Where a record contains a picture, omit the picture and repeat the rest exactly.
______________________________
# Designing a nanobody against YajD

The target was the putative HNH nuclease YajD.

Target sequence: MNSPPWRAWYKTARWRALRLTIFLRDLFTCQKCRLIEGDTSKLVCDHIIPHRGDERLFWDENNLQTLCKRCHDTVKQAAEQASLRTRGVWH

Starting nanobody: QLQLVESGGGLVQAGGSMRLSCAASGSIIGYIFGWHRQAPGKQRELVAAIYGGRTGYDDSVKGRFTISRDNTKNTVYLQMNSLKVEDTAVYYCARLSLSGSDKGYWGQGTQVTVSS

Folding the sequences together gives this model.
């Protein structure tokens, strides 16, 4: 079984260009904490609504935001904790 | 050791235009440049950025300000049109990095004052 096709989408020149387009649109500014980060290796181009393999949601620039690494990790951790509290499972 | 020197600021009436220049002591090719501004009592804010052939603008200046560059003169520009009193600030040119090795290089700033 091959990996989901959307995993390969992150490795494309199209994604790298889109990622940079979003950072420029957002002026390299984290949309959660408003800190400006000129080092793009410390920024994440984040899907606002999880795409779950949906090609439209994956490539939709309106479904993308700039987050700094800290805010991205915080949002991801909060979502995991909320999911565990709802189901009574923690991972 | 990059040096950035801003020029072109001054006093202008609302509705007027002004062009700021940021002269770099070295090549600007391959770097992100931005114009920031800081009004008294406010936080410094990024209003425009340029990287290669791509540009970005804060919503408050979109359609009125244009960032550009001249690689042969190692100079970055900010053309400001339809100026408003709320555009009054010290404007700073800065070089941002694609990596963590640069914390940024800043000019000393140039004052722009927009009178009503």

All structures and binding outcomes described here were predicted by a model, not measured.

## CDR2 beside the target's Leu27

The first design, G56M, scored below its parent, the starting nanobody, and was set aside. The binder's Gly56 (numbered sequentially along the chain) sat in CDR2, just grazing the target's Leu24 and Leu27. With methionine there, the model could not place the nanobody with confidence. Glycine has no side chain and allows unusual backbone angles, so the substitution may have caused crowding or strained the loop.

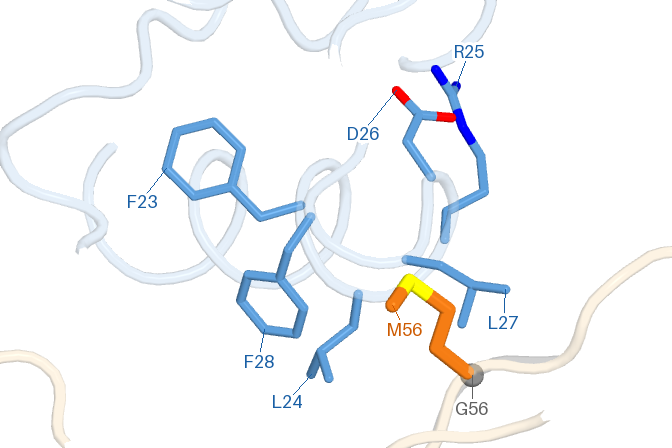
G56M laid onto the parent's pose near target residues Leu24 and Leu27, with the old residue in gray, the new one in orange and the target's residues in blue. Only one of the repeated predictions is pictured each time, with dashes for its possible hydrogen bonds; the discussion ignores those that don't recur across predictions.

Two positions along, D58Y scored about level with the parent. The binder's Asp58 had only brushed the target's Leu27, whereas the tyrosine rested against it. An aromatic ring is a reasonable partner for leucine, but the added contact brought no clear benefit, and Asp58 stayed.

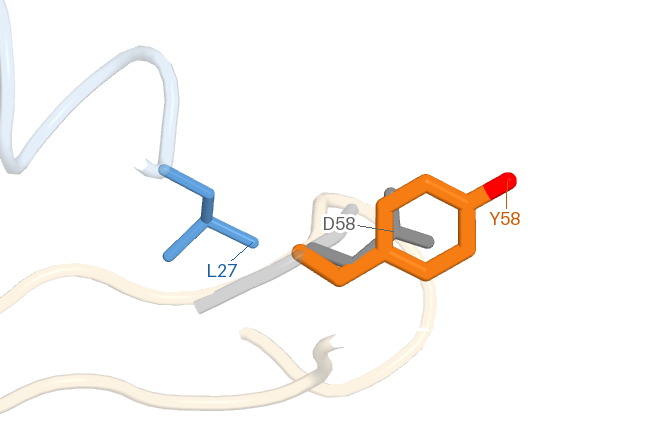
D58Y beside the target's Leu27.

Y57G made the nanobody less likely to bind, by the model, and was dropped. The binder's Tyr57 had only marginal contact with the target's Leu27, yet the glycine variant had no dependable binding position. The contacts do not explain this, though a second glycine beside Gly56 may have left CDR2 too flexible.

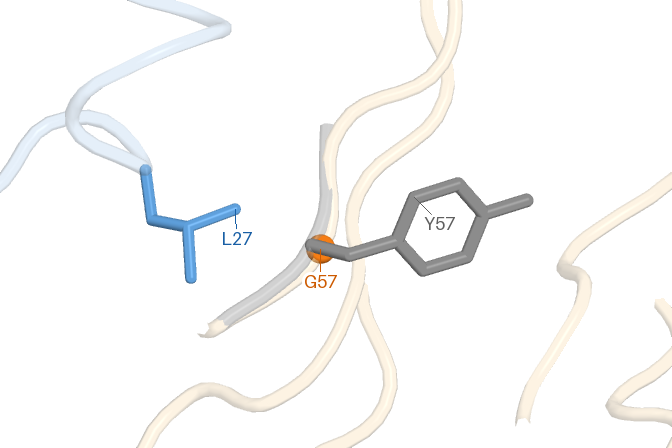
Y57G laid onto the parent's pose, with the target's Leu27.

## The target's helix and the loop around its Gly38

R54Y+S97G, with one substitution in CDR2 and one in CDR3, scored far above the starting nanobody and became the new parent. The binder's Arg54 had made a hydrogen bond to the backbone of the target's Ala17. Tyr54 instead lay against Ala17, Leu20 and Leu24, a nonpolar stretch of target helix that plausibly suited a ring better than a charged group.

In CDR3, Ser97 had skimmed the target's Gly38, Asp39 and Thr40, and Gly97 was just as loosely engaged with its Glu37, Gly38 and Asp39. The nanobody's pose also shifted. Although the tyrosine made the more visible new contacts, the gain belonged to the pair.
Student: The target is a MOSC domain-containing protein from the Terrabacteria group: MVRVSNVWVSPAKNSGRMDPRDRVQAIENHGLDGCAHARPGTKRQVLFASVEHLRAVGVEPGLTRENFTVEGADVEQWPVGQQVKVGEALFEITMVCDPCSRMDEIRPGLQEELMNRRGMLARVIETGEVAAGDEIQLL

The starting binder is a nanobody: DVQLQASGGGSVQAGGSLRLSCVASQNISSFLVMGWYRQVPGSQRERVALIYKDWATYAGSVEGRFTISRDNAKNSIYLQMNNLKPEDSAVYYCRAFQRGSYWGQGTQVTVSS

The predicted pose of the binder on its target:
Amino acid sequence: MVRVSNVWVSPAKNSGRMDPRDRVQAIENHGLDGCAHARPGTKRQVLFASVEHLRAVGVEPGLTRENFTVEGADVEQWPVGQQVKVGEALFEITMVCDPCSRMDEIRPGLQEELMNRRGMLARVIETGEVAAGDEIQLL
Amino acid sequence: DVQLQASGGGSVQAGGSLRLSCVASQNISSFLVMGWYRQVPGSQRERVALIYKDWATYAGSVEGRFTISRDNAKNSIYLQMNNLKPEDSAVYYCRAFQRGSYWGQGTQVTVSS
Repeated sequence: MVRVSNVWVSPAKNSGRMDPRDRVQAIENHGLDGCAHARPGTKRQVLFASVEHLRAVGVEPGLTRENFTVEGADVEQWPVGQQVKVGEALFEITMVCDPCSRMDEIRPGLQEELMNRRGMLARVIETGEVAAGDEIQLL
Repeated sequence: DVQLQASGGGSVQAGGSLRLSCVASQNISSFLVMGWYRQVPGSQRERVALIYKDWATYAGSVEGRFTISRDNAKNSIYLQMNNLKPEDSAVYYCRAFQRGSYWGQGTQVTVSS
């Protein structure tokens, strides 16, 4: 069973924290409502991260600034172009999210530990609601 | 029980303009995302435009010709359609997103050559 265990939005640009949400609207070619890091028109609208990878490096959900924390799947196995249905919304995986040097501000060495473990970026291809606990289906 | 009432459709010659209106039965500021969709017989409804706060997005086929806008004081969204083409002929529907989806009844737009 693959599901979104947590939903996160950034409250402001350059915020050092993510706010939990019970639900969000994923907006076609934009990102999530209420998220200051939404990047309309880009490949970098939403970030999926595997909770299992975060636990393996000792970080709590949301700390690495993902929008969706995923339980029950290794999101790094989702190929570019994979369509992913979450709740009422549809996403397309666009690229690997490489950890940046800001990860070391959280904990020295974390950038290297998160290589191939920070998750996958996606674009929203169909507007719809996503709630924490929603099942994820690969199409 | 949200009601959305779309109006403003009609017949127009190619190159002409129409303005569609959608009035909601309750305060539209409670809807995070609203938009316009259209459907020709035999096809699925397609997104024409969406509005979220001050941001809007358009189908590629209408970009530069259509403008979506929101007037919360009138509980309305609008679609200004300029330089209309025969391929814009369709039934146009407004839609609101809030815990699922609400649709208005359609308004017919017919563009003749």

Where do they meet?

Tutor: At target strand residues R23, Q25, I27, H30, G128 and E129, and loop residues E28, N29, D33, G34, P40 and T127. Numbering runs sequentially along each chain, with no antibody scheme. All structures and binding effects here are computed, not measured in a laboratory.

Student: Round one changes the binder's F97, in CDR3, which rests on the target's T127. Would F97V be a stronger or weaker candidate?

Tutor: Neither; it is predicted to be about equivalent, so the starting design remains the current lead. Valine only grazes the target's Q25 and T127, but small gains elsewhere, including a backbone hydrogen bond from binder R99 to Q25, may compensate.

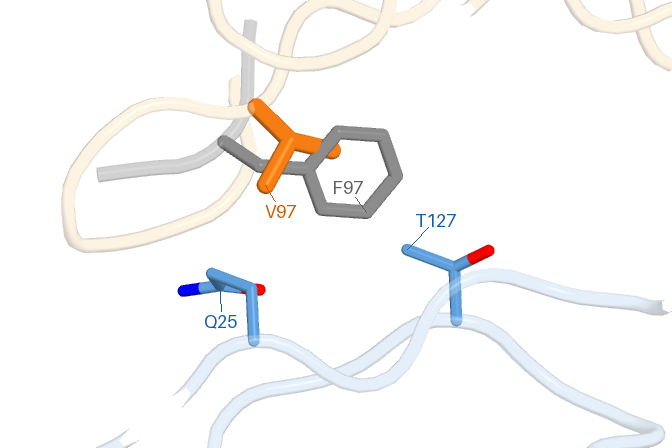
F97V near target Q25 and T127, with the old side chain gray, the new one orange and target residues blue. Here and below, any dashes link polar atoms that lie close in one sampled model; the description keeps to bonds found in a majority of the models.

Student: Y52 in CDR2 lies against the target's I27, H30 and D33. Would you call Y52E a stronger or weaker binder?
______________________________
• _ANSWER SECTION_:
# Designing a nanobody against YajD

The target was the putative HNH nuclease YajD.

Target sequence: MNSPPWRAWYKTARWRALRLTIFLRDLFTCQKCRLIEGDTSKLVCDHIIPHRGDERLFWDENNLQTLCKRCHDTVKQAAEQASLRTRGVWH

Starting nanobody: QLQLVESGGGLVQAGGSMRLSCAASGSIIGYIFGWHRQAPGKQRELVAAIYGGRTGYDDSVKGRFTISRDNTKNTVYLQMNSLKVEDTAVYYCARLSLSGSDKGYWGQGTQVTVSS

Folding the sequences together gives this model.
């Protein structure tokens, strides 16, 4: 079984260009904490609504935001904790 | 050791235009440049950025300000049109990095004052 096709989408020149387009649109500014980060290796181009393999949601620039690494990790951790509290499972 | 020197600021009436220049002591090719501004009592804010052939603008200046560059003169520009009193600030040119090795290089700033 091959990996989901959307995993390969992150490795494309199209994604790298889109990622940079979003950072420029957002002026390299984290949309959660408003800190400006000129080092793009410390920024994440984040899907606002999880795409779950949906090609439209994956490539939709309106479904993308700039987050700094800290805010991205915080949002991801909060979502995991909320999911565990709802189901009574923690991972 | 990059040096950035801003020029072109001054006093202008609302509705007027002004062009700021940021002269770099070295090549600007391959770097992100931005114009920031800081009004008294406010936080410094990024209003425009340029990287290669791509540009970005804060919503408050979109359609009125244009960032550009001249690689042969190692100079970055900010053309400001339809100026408003709320555009009054010290404007700073800065070089941002694609990596963590640069914390940024800043000019000393140039004052722009927009009178009503």

All structures and binding outcomes described here were predicted by a model, not measured.

## CDR2 beside the target's Leu27

The first design, G56M, scored below its parent, the starting nanobody, and was set aside. The binder's Gly56 (numbered sequentially along the chain) sat in CDR2, just grazing the target's Leu24 and Leu27. With methionine there, the model could not place the nanobody with confidence. Glycine has no side chain and allows unusual backbone angles, so the substitution may have caused crowding or strained the loop.

G56M laid onto the parent's pose near target residues Leu24 and Leu27, with the old residue in gray, the new one in orange and the target's residues in blue. Only one of the repeated predictions is pictured each time, with dashes for its possible hydrogen bonds; the discussion ignores those that don't recur across predictions.

Two positions along, D58Y scored about level with the parent. The binder's Asp58 had only brushed the target's Leu27, whereas the tyrosine rested against it. An aromatic ring is a reasonable partner for leucine, but the added contact brought no clear benefit, and Asp58 stayed.

D58Y beside the target's Leu27.

Y57G made the nanobody less likely to bind, by the model, and was dropped. The binder's Tyr57 had only marginal contact with the target's Leu27, yet the glycine variant had no dependable binding position. The contacts do not explain this, though a second glycine beside Gly56 may have left CDR2 too flexible.

Y57G laid onto the parent's pose, with the target's Leu27.

## The target's helix and the loop around its Gly38

R54Y+S97G, with one substitution in CDR2 and one in CDR3, scored far above the starting nanobody and became the new parent. The binder's Arg54 had made a hydrogen bond to the backbone of the target's Ala17. Tyr54 instead lay against Ala17, Leu20 and Leu24, a nonpolar stretch of target helix that plausibly suited a ring better than a charged group.

In CDR3, Ser97 had skimmed the target's Gly38, Asp39 and Thr40, and Gly97 was just as loosely engaged with its Glu37, Gly38 and Asp39. The nanobody's pose also shifted. Although the tyrosine made the more visible new contacts, the gain belonged to the pair.
Student: The target is a MOSC domain-containing protein from the Terrabacteria group: MVRVSNVWVSPAKNSGRMDPRDRVQAIENHGLDGCAHARPGTKRQVLFASVEHLRAVGVEPGLTRENFTVEGADVEQWPVGQQVKVGEALFEITMVCDPCSRMDEIRPGLQEELMNRRGMLARVIETGEVAAGDEIQLL

The starting binder is a nanobody: DVQLQASGGGSVQAGGSLRLSCVASQNISSFLVMGWYRQVPGSQRERVALIYKDWATYAGSVEGRFTISRDNAKNSIYLQMNNLKPEDSAVYYCRAFQRGSYWGQGTQVTVSS

The predicted pose of the binder on its target:
Amino acid sequence: MVRVSNVWVSPAKNSGRMDPRDRVQAIENHGLDGCAHARPGTKRQVLFASVEHLRAVGVEPGLTRENFTVEGADVEQWPVGQQVKVGEALFEITMVCDPCSRMDEIRPGLQEELMNRRGMLARVIETGEVAAGDEIQLL
Amino acid sequence: DVQLQASGGGSVQAGGSLRLSCVASQNISSFLVMGWYRQVPGSQRERVALIYKDWATYAGSVEGRFTISRDNAKNSIYLQMNNLKPEDSAVYYCRAFQRGSYWGQGTQVTVSS
Repeated sequence: MVRVSNVWVSPAKNSGRMDPRDRVQAIENHGLDGCAHARPGTKRQVLFASVEHLRAVGVEPGLTRENFTVEGADVEQWPVGQQVKVGEALFEITMVCDPCSRMDEIRPGLQEELMNRRGMLARVIETGEVAAGDEIQLL
Repeated sequence: DVQLQASGGGSVQAGGSLRLSCVASQNISSFLVMGWYRQVPGSQRERVALIYKDWATYAGSVEGRFTISRDNAKNSIYLQMNNLKPEDSAVYYCRAFQRGSYWGQGTQVTVSS
């Protein structure tokens, strides 16, 4: 069973924290409502991260600034172009999210530990609601 | 029980303009995302435009010709359609997103050559 265990939005640009949400609207070619890091028109609208990878490096959900924390799947196995249905919304995986040097501000060495473990970026291809606990289906 | 009432459709010659209106039965500021969709017989409804706060997005086929806008004081969204083409002929529907989806009844737009 693959599901979104947590939903996160950034409250402001350059915020050092993510706010939990019970639900969000994923907006076609934009990102999530209420998220200051939404990047309309880009490949970098939403970030999926595997909770299992975060636990393996000792970080709590949301700390690495993902929008969706995923339980029950290794999101790094989702190929570019994979369509992913979450709740009422549809996403397309666009690229690997490489950890940046800001990860070391959280904990020295974390950038290297998160290589191939920070998750996958996606674009929203169909507007719809996503709630924490929603099942994820690969199409 | 949200009601959305779309109006403003009609017949127009190619190159002409129409303005569609959608009035909601309750305060539209409670809807995070609203938009316009259209459907020709035999096809699925397609997104024409969406509005979220001050941001809007358009189908590629209408970009530069259509403008979506929101007037919360009138509980309305609008679609200004300029330089209309025969391929814009369709039934146009407004839609609101809030815990699922609400649709208005359609308004017919017919563009003749």

Where do they meet?

Tutor: At target strand residues R23, Q25, I27, H30, G128 and E129, and loop residues E28, N29, D33, G34, P40 and T127. Numbering runs sequentially along each chain, with no antibody scheme. All structures and binding effects here are computed, not measured in a laboratory.

Student: Round one changes the binder's F97, in CDR3, which rests on the target's T127. Would F97V be a stronger or weaker candidate?

Tutor: Neither; it is predicted to be about equivalent, so the starting design remains the current lead. Valine only grazes the target's Q25 and T127, but small gains elsewhere, including a backbone hydrogen bond from binder R99 to Q25, may compensate.

F97V near target Q25 and T127, with the old side chain gray, the new one orange and target residues blue. Here and below, any dashes link polar atoms that lie close in one sampled model; the description keeps to bonds found in a majority of the models.

Student: Y52 in CDR2 lies against the target's I27, H30 and D33. Would you call Y52E a stronger or weaker binder?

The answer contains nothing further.